According to a study by the International Academy of Consciousness, what we need is Cosmoethics. That is, an analysis from a much broader perspective, taking into account every culture, world or dimension, as well as extra-physical beings and even subtle energies. Because it is so panoptic, and it asks that you do (think/feel/act) in such a way that it can become example to all consciousnesses, multidimensionally, it is an ethics of the Cosmos.
Not an easy thing, you see… And to add to the complexity, recent studies have questioned the effectiveness of the above Codes of Ethics…, for example because, so far, software engineers did not change behavior based on awareness of such codes. Professor Lucy Suchman, a foundational thinker in Human Computer Interaction, who has made fundamental contributions to ethnographic analysis, conversational analysis and Participatory Design techniques for the development of interactive computer systems…, said “while ethics codes are a good start, they lack real democratic or public accountability”.

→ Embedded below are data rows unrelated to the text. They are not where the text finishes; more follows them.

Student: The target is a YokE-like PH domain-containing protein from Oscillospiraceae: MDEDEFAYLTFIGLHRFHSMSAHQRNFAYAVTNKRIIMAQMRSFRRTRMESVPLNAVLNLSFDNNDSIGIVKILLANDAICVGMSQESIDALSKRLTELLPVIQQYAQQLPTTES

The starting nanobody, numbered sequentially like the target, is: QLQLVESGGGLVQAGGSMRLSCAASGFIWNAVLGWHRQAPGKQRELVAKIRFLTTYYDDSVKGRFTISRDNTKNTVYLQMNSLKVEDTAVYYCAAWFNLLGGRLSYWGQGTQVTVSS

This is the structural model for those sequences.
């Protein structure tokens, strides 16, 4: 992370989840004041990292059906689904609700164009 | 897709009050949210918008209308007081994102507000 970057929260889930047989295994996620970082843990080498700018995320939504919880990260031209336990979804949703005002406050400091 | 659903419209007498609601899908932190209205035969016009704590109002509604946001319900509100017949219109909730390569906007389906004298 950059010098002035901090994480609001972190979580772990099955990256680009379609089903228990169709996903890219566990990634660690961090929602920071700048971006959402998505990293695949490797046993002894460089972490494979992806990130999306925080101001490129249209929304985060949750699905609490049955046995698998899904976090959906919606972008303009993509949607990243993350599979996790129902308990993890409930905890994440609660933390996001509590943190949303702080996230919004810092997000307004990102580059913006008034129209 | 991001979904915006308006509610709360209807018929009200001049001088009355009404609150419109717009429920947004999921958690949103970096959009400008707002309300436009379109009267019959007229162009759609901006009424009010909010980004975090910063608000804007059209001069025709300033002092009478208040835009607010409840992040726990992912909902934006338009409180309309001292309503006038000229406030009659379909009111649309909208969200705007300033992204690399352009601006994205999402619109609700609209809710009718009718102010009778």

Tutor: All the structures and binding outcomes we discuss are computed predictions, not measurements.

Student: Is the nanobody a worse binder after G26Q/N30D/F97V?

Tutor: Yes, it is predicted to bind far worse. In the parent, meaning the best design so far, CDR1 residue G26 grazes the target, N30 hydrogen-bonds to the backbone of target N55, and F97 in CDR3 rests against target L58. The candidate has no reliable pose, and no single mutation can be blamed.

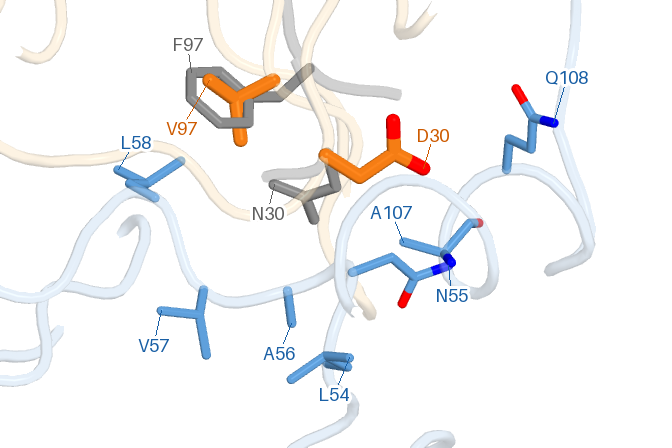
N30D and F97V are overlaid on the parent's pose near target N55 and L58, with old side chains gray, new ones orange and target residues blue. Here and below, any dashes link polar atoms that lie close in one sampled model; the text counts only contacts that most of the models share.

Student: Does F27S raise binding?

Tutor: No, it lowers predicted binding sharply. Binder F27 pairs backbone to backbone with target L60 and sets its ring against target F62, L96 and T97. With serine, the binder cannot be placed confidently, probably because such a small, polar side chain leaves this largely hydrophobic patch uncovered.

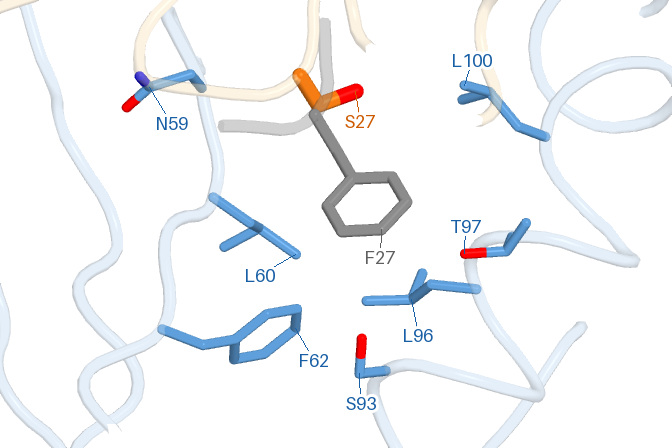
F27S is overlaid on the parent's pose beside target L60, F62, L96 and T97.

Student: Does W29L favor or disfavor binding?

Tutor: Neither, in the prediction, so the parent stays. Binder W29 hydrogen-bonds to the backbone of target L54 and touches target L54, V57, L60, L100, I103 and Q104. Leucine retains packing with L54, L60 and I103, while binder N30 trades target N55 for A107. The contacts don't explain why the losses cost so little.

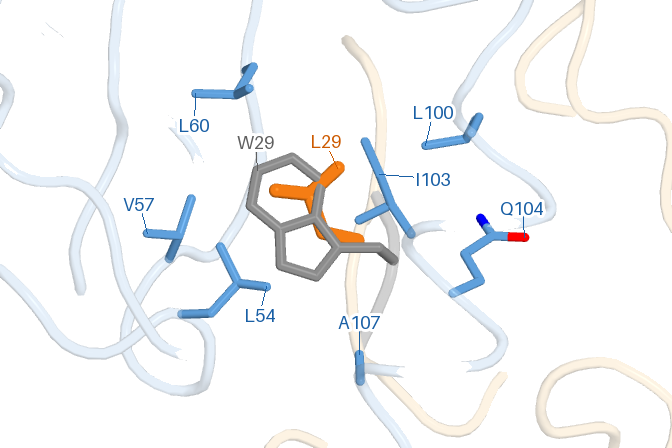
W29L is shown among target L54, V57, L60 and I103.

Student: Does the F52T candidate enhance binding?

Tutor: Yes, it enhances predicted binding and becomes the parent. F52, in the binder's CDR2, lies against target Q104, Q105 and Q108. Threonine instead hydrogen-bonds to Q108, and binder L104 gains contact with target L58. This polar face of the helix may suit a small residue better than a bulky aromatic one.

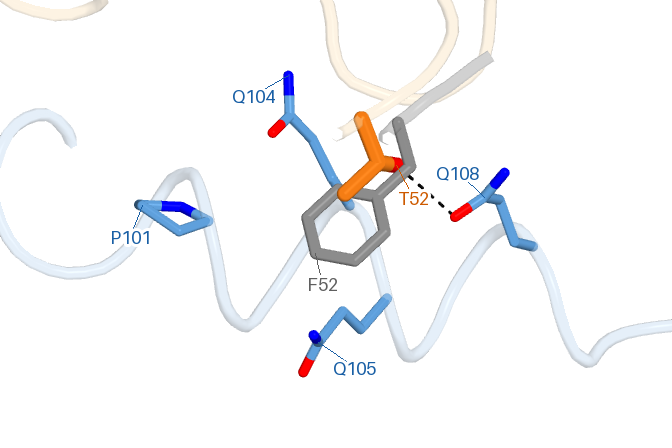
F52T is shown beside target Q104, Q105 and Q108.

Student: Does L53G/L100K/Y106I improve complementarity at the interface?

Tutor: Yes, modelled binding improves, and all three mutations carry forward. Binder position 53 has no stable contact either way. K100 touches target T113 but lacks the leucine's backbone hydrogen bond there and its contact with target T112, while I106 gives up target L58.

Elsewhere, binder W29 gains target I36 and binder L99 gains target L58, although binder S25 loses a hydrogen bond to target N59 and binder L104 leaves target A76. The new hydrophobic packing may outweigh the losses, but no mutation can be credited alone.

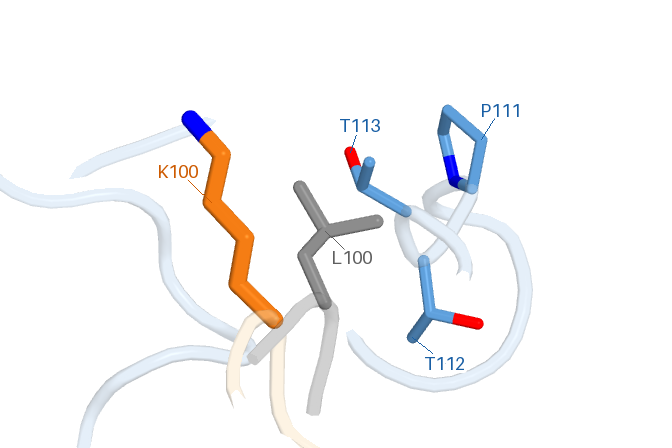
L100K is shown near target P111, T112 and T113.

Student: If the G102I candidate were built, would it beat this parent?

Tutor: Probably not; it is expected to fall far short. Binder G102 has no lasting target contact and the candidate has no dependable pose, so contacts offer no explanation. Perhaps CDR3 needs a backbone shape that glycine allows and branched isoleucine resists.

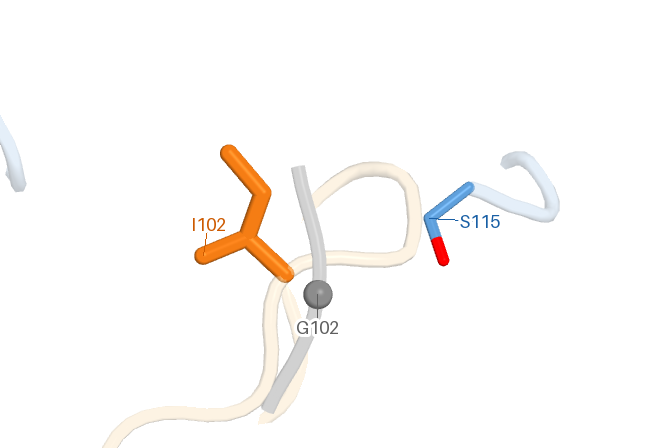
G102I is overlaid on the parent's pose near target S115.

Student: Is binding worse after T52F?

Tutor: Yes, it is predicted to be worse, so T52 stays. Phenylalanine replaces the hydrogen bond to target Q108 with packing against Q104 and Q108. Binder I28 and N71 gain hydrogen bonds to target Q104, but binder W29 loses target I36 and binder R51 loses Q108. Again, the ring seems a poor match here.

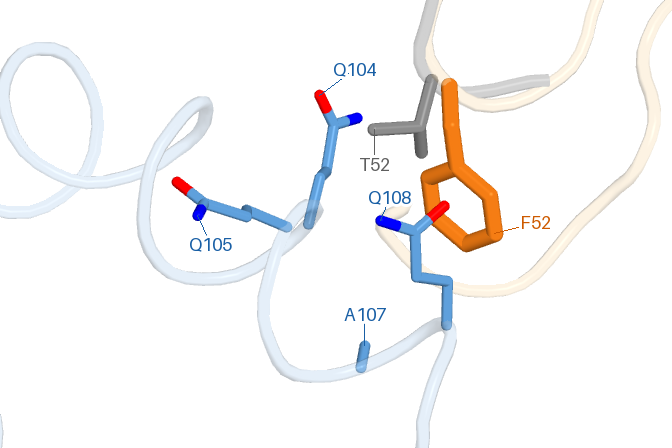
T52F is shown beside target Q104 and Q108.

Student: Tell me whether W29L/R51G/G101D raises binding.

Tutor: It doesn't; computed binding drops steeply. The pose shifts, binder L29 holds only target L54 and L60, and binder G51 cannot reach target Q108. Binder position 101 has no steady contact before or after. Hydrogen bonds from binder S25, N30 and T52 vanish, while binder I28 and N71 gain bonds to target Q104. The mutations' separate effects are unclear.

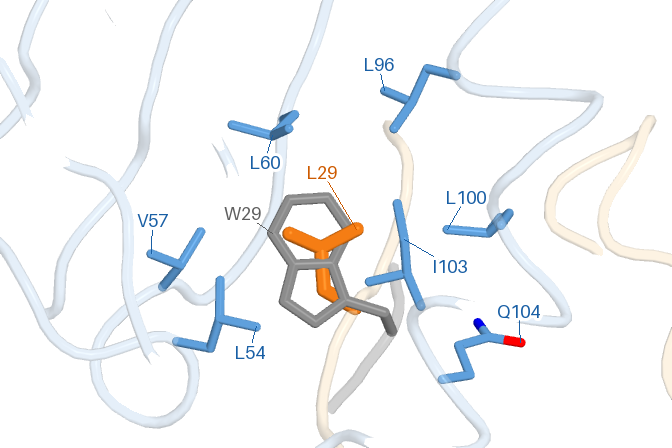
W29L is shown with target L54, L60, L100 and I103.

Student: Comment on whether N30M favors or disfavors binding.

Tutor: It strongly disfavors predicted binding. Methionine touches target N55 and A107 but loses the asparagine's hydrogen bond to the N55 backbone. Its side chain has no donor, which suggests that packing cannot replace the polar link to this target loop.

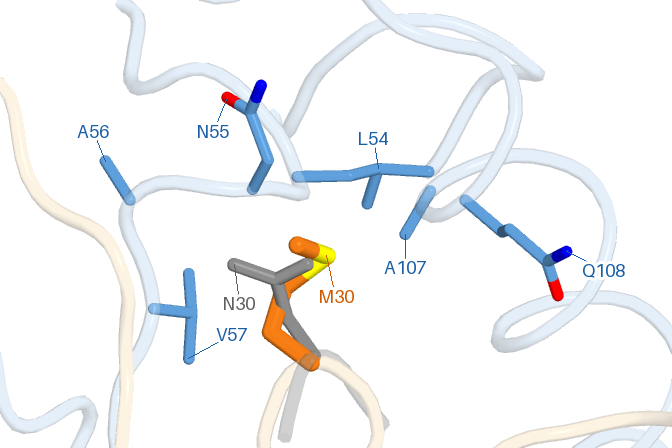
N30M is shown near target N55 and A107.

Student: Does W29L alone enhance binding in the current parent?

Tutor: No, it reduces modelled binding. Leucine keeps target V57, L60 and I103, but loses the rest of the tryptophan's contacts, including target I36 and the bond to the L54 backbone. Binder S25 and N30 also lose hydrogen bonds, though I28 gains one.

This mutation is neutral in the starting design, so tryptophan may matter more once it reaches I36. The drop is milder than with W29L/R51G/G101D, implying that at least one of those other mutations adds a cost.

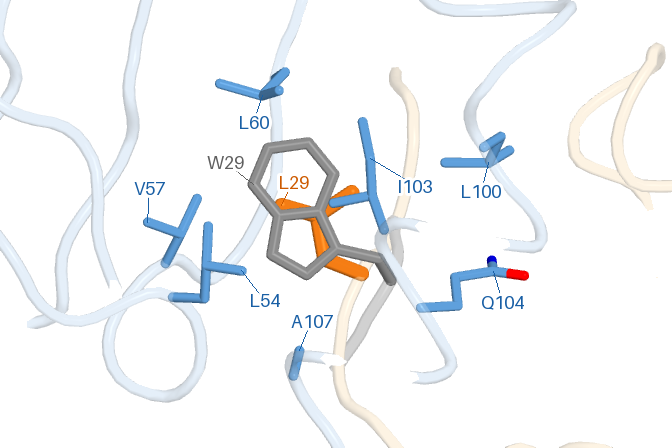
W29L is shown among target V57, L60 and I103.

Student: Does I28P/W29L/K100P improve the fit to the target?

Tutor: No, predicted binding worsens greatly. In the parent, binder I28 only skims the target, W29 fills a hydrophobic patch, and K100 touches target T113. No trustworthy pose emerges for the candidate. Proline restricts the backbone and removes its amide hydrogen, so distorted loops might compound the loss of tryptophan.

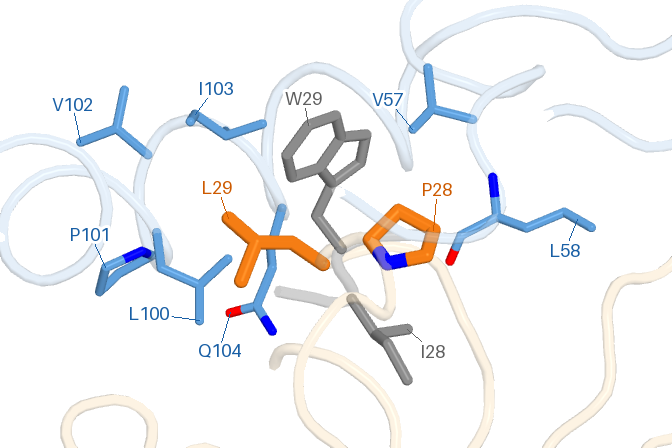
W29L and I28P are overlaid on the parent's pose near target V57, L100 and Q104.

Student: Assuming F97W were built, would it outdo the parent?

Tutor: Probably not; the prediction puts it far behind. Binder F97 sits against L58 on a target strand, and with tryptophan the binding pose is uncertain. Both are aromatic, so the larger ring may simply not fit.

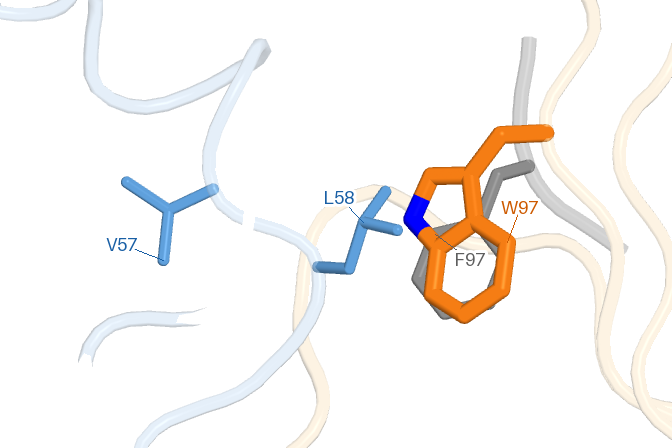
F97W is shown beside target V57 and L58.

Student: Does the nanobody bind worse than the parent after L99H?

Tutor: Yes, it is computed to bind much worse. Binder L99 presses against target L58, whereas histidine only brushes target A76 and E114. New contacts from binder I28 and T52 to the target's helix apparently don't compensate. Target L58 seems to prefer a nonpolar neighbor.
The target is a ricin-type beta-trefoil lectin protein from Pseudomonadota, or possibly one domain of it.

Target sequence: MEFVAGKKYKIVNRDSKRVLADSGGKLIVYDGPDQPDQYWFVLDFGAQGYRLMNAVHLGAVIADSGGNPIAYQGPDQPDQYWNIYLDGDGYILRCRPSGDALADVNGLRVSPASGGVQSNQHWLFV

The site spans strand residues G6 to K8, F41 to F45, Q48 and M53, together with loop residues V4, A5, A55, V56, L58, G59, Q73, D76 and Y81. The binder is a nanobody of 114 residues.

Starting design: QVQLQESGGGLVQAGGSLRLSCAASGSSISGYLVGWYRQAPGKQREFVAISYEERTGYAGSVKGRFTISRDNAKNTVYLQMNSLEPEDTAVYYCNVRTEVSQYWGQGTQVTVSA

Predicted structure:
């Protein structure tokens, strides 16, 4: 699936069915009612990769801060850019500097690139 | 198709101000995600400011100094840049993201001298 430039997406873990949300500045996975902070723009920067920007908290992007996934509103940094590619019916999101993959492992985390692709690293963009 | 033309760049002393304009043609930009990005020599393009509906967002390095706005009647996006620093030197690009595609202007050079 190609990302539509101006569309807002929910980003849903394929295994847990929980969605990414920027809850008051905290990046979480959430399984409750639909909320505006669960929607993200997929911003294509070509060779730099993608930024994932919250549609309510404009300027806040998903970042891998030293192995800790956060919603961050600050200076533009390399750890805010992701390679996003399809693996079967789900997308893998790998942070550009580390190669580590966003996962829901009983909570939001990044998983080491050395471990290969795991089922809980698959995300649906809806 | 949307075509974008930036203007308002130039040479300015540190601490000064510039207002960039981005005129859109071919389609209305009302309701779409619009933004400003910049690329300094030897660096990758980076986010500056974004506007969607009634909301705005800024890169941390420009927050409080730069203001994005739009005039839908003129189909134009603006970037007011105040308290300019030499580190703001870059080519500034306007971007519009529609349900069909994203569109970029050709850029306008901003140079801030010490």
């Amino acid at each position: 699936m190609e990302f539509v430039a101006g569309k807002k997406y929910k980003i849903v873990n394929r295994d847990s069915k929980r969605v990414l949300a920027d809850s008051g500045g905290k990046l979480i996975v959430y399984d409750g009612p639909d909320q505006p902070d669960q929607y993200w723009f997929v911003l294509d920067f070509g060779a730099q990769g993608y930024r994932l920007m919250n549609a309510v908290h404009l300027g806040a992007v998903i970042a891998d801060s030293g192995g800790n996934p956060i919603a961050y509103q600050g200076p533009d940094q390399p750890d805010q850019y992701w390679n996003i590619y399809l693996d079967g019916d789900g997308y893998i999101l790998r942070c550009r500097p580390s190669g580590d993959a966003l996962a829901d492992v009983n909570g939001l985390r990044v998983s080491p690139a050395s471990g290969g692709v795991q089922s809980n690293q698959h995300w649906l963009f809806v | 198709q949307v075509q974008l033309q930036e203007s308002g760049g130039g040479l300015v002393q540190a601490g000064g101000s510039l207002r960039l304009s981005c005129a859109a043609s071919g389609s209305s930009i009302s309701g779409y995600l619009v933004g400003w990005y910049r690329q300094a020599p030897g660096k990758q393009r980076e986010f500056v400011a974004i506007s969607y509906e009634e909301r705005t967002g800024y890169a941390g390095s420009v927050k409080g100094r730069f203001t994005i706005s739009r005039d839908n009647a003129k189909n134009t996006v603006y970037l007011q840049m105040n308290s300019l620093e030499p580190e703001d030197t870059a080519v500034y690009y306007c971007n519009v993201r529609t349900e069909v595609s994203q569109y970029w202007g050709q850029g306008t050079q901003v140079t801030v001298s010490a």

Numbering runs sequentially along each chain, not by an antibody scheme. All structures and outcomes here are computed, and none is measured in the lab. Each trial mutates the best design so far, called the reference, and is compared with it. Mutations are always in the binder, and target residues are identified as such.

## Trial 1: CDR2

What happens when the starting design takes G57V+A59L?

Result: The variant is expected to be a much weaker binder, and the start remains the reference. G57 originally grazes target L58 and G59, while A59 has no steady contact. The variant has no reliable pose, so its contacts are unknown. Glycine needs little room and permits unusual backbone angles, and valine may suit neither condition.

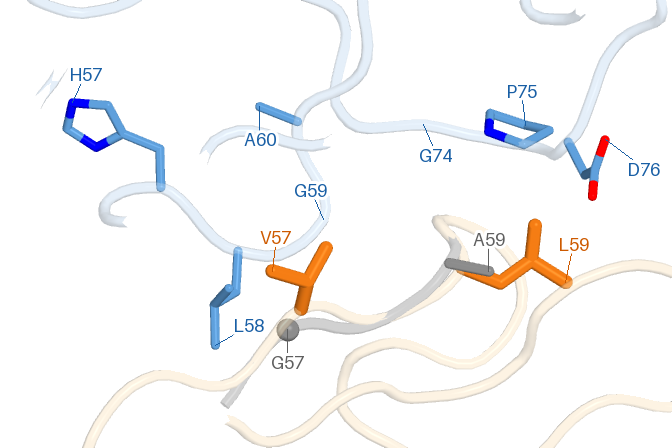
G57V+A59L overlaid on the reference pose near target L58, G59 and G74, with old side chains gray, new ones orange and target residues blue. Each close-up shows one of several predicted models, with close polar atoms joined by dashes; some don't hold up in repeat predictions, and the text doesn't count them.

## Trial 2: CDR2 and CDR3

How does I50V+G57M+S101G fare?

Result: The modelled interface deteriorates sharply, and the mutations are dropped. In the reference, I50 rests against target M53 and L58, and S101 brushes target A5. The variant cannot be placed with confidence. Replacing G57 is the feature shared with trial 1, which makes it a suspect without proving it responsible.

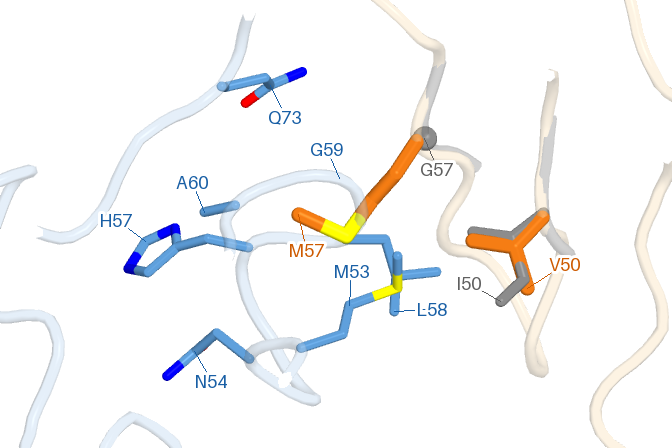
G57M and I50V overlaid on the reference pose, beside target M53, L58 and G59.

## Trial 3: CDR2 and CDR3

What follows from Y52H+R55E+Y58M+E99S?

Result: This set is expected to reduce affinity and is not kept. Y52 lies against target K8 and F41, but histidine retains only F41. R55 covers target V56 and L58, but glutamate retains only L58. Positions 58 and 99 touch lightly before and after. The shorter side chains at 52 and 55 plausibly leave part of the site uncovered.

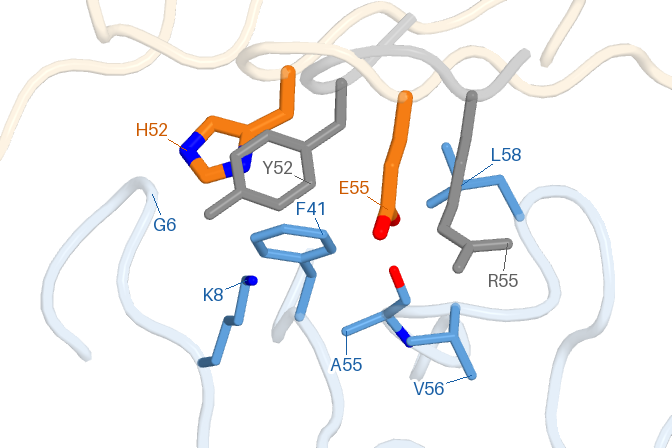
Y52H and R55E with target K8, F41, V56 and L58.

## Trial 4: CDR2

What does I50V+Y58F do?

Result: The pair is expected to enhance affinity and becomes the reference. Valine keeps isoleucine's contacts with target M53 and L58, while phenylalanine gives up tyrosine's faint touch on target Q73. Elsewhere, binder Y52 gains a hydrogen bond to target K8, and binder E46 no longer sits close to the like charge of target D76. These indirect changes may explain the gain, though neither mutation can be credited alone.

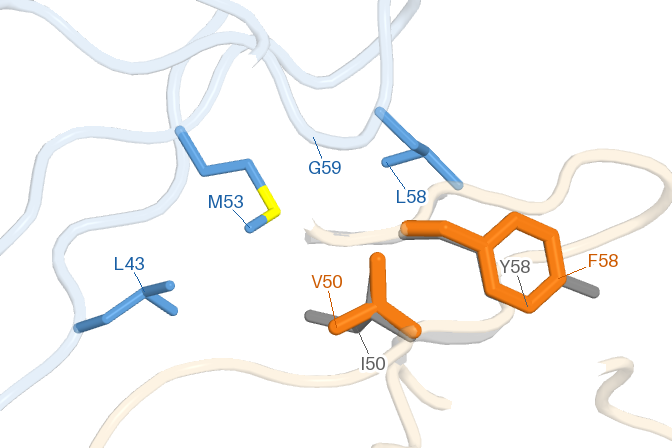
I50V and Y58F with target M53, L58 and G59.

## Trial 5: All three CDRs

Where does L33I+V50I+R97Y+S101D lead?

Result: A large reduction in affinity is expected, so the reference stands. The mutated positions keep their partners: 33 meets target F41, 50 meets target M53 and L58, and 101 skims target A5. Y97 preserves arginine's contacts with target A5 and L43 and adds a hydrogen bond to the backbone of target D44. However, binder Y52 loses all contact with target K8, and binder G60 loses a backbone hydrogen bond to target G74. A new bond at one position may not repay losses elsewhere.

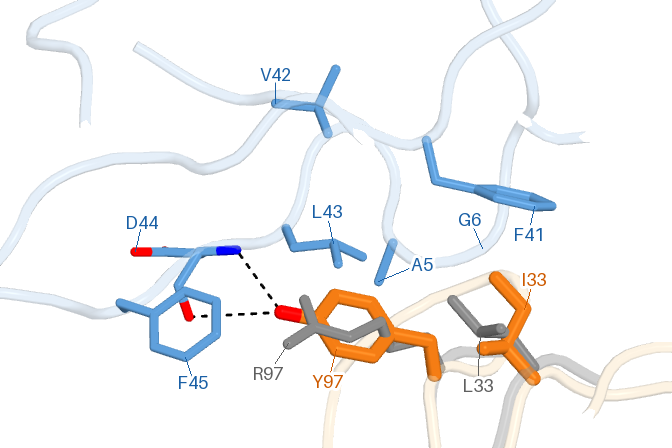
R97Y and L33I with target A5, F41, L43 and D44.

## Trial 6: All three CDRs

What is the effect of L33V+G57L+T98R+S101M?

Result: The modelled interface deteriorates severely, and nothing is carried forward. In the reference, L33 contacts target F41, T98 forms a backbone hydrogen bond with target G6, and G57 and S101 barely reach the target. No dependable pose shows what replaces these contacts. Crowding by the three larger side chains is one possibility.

What can we do? How do we find our level of Cosmoethics and quality of intention?
Much more is needed in order to develop AI that is truly democratic and accountable to people. First of all, we need open and transparent public dialogue, in every country, on what people want from a given form of AI.
We need to win hearts and minds. We need to drive cultural changes that will embrace AI for Good, and decisively and immediately dismiss any Bad in it.
We need collaboration across disciplines and borders. Cross-pollination between humanities and technologies. To cite Nicolas Gülzow in his excellent article "Why degrees of cross-pollination determine the speed of innovation": "linear growth models for technology are useless".
We then need globally independent bodies (yes, also in China and Russia!) who bring up synchronized universally acceptable principles and create strong review processes to drive greater accountability to ensure ethical commitments are being held by everyone (yes, also by China, Russia and Mr. Trump).
What AI For All also means is that AI for Military should be properly regulated, just like the Pharma industry (more about this in a future blog post).
Rather than dispersed statements we need synchronicity and independent oversight. The global exchange we are being able to have today should allow for this.
Reading and teaching in school about thinkers like Confucius, Lao-tse, Socrates and Plato (along with STEM of course), will help grow lucid and self-aware generations that are able to span across disciplines and positively shape their own evolution.
With Ms. AI, it is our intent to connect our minds and hearts to drive inclusiveness, diversity and enthusiasm in AI, all with a lucid dose of Cosmoethics :-)
Looking forward to an exciting 2019!